桐花万里丹山路(283)
栾易山肩膀微颤。
“小山”这个称呼, 从叶星嘴里吐出来,多少令他不适了。
“谢峰主抬爱。”栾易山颔首, 以示臣服。
“谢照卿和浣秋不知被冲到哪里去了, 我们先去临渊, 随后再召集他们吧。”
栾易山低着头,眼神微转:“不现在召集他们?”
“我早已派人在临渊山下埋伏, 只等今日一举攻破。”叶星喟叹,“七根琴弦,我已有六根,只差燕知手中那根,她现在身受重伤,能去的地方,只有临渊。而临渊历经战火,已是强弩之末,此刻不追,更待何时?”

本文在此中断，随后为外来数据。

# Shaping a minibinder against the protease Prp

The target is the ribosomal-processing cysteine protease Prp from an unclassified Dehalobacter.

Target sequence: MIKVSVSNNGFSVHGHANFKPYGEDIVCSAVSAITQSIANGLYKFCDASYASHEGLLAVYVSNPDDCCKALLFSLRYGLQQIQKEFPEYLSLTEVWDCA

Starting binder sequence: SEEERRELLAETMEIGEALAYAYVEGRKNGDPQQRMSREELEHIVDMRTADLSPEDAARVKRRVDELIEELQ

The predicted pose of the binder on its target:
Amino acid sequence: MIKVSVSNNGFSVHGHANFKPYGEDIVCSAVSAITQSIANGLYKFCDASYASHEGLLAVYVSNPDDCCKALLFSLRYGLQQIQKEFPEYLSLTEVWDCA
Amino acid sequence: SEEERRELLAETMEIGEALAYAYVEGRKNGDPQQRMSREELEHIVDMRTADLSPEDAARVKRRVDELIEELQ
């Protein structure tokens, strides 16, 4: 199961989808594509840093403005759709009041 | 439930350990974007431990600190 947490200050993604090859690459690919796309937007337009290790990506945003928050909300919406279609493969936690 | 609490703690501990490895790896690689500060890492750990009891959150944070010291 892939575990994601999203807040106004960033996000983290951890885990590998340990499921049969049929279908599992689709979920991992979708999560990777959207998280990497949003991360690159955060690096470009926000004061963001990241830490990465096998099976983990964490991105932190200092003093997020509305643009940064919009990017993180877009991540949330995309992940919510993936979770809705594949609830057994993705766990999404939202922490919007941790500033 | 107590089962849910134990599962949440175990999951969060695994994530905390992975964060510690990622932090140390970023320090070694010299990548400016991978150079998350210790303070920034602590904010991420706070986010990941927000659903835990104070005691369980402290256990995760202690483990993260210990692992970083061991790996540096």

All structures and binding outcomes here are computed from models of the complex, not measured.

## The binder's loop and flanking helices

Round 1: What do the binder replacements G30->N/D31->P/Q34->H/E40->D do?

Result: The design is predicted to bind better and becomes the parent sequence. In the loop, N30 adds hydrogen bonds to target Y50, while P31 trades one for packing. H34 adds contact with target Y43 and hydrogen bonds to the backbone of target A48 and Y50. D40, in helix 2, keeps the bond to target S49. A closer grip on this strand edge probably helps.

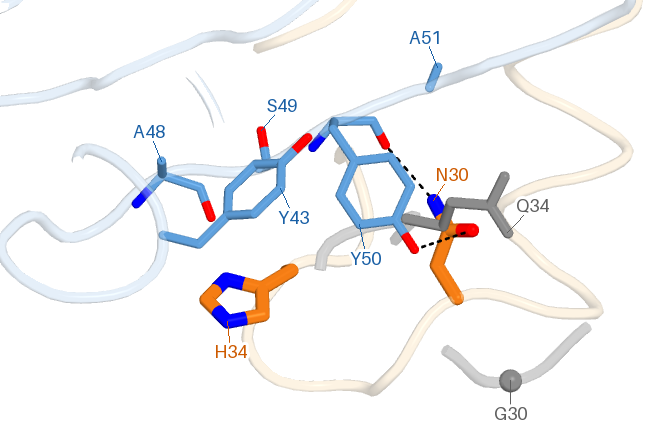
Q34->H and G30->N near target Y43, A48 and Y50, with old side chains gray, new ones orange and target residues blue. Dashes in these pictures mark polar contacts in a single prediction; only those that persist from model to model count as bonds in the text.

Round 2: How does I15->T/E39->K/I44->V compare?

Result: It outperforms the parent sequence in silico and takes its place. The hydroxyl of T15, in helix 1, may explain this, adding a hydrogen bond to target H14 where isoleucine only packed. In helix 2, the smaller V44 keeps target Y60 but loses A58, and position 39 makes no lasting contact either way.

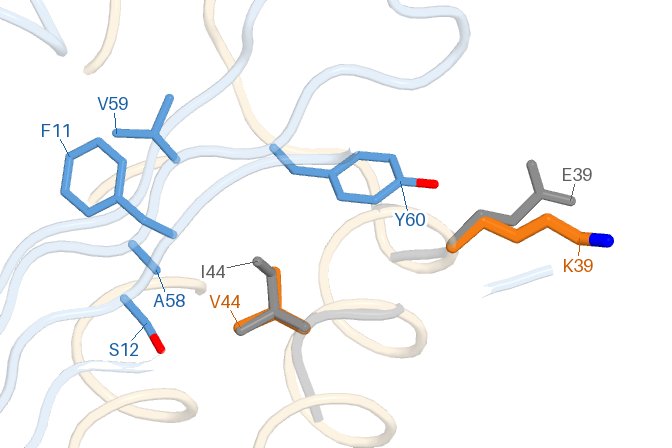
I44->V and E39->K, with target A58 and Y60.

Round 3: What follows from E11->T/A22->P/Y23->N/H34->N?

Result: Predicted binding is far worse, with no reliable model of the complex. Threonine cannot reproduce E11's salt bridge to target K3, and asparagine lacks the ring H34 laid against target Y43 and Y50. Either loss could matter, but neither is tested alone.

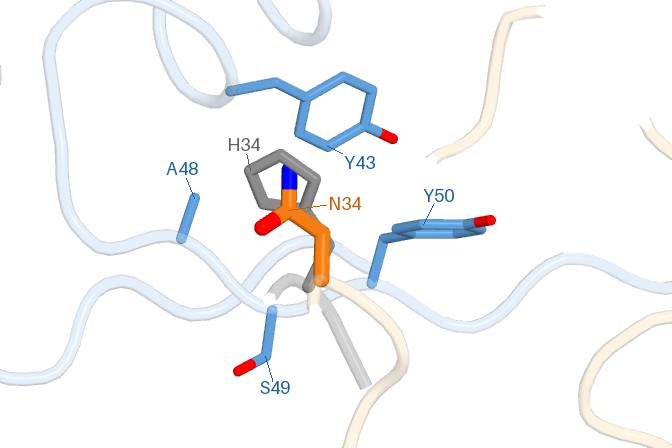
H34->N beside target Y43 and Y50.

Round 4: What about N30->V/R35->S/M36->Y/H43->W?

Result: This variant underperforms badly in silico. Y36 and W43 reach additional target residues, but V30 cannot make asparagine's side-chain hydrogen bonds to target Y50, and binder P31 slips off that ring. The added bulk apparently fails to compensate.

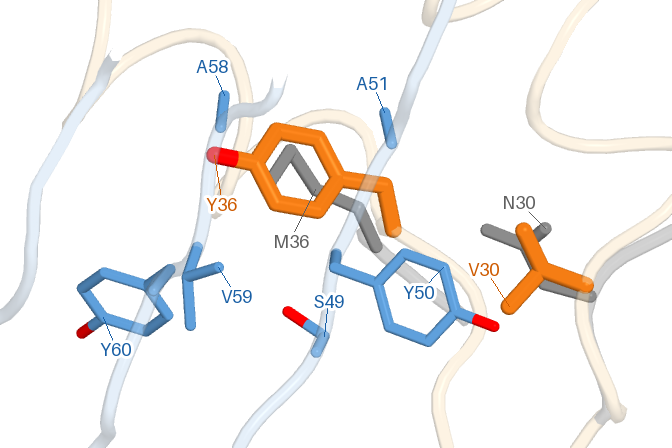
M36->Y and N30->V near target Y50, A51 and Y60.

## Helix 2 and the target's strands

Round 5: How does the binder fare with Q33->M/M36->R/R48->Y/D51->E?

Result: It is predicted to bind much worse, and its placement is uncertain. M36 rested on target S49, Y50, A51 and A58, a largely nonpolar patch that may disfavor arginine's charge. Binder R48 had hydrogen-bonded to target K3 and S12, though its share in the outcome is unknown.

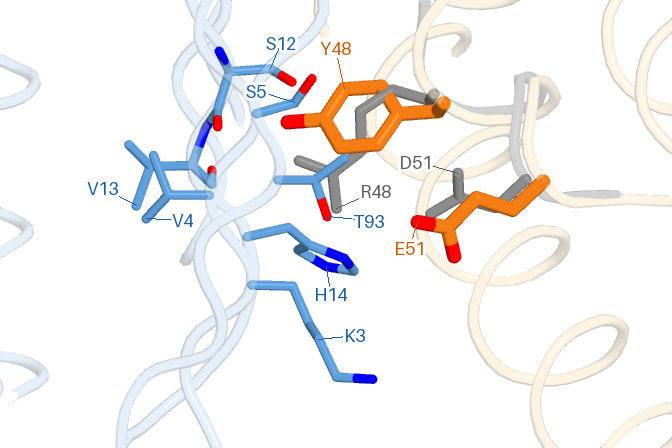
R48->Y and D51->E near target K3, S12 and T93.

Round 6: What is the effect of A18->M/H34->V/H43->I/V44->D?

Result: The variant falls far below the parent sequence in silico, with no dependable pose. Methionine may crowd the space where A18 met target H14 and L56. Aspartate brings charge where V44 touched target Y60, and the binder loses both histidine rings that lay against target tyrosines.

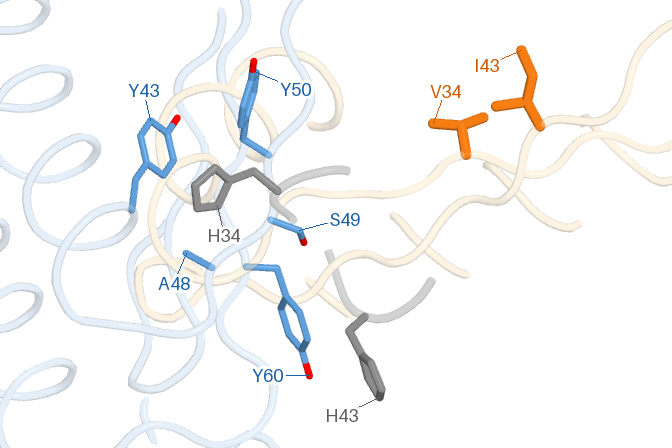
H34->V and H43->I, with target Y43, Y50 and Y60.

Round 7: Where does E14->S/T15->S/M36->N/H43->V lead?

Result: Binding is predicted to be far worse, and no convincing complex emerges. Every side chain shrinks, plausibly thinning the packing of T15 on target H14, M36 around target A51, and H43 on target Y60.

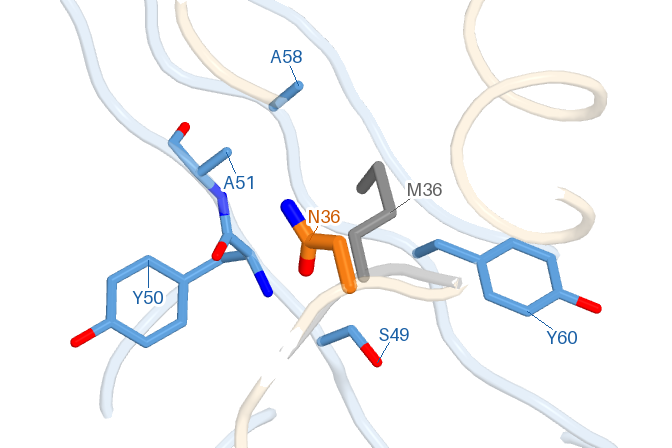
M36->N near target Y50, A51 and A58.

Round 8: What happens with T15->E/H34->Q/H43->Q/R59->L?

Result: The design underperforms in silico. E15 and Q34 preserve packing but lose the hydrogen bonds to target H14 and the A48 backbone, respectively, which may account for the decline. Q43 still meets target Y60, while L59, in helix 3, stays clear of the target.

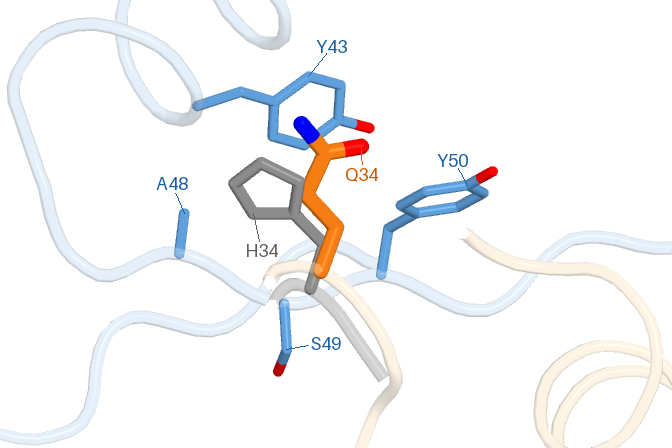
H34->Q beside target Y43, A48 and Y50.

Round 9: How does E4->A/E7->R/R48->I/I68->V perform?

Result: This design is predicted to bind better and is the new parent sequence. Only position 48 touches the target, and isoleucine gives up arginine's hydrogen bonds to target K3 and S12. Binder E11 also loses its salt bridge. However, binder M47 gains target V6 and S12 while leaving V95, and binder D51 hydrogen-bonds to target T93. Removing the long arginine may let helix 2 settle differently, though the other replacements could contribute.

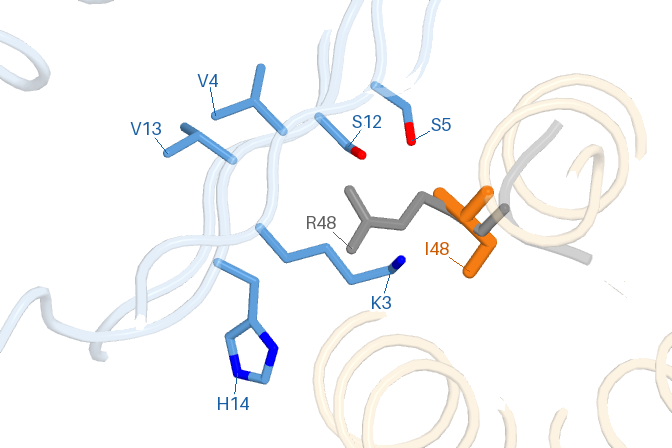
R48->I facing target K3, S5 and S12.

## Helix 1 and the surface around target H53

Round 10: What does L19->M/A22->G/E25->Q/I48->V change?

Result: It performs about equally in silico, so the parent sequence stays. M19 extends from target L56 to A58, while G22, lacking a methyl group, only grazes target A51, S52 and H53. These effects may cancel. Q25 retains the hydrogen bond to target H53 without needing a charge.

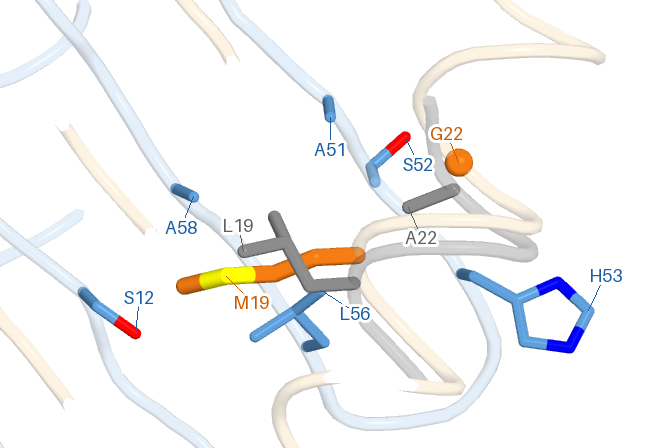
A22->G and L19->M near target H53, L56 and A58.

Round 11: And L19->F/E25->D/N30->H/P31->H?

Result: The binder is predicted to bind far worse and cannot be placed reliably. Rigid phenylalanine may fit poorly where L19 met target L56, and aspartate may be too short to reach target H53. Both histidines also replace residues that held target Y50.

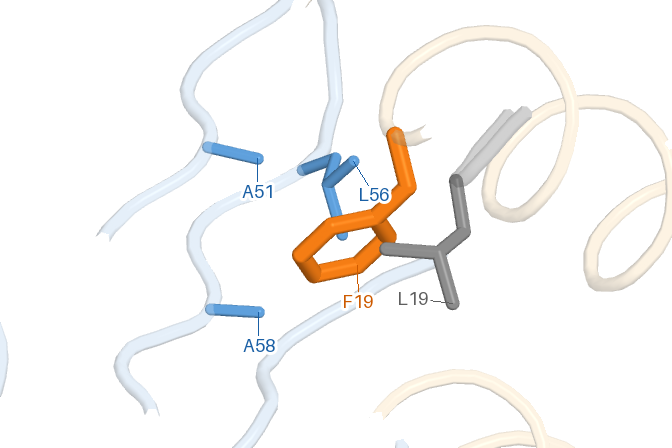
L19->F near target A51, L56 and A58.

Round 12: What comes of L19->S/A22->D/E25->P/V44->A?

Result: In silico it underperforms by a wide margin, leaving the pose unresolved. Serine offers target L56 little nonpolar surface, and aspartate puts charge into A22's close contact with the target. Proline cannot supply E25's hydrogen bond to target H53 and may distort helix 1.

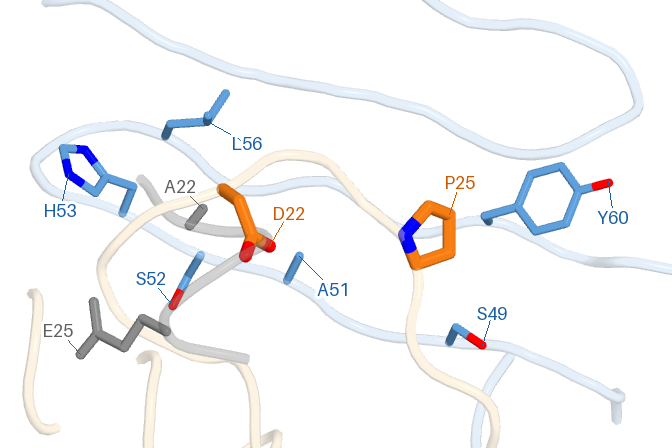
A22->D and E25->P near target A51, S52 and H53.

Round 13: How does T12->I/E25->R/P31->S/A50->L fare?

“可是临渊虽已没落,但仍是正道领袖,门中能人不在少数,峰主您刚与薛思一战,这——”栾易山欲言又止,叶星目光微沉:“正是如此,所以才必须速战速决。”
他低头看了眼栾易山,不欲多言,拂袖而走:“跟上。”
“是。”
栾易山心下盘算着,叶星虽说强横霸道,但并非莽撞之人,他岂会不知穷寇莫追的道理?且他先后与纪怀钧、薛思鏖战,灵气耗损是必然的,此时大举进攻临渊,怎么看都不划算。哪怕临渊处境亦是艰难,但占尽地形优势,顾青、薛闻笛也绝非等闲之辈……
难道,是叶星察觉到了威胁?这个威胁,是来自薛思,还是纪怀钧?
栾易山心情有些沉重,若是纪怀钧,那可不妙,他答应了那个人,一定完成接下来的任务。
纪怀钧,要是我失败了,可真得提头来见你了。栾易山想着,手背在身后,扔下两三个小纸人。
“去,替我找找薛思和其他人的下落。”
栾易山下达了指令,那几只小纸人便迅速钻入地面,无影无踪。
临渊距离曜真洞天有千里之遥,即使御剑飞行也要三天三夜,可叶星等不了那么久,他布下一个传送阵,带上栾易山,当日便抵达了临渊山下。栾易山拍拍身上的尘土,没头没脑地问了一句:“我该不该洗把脸?”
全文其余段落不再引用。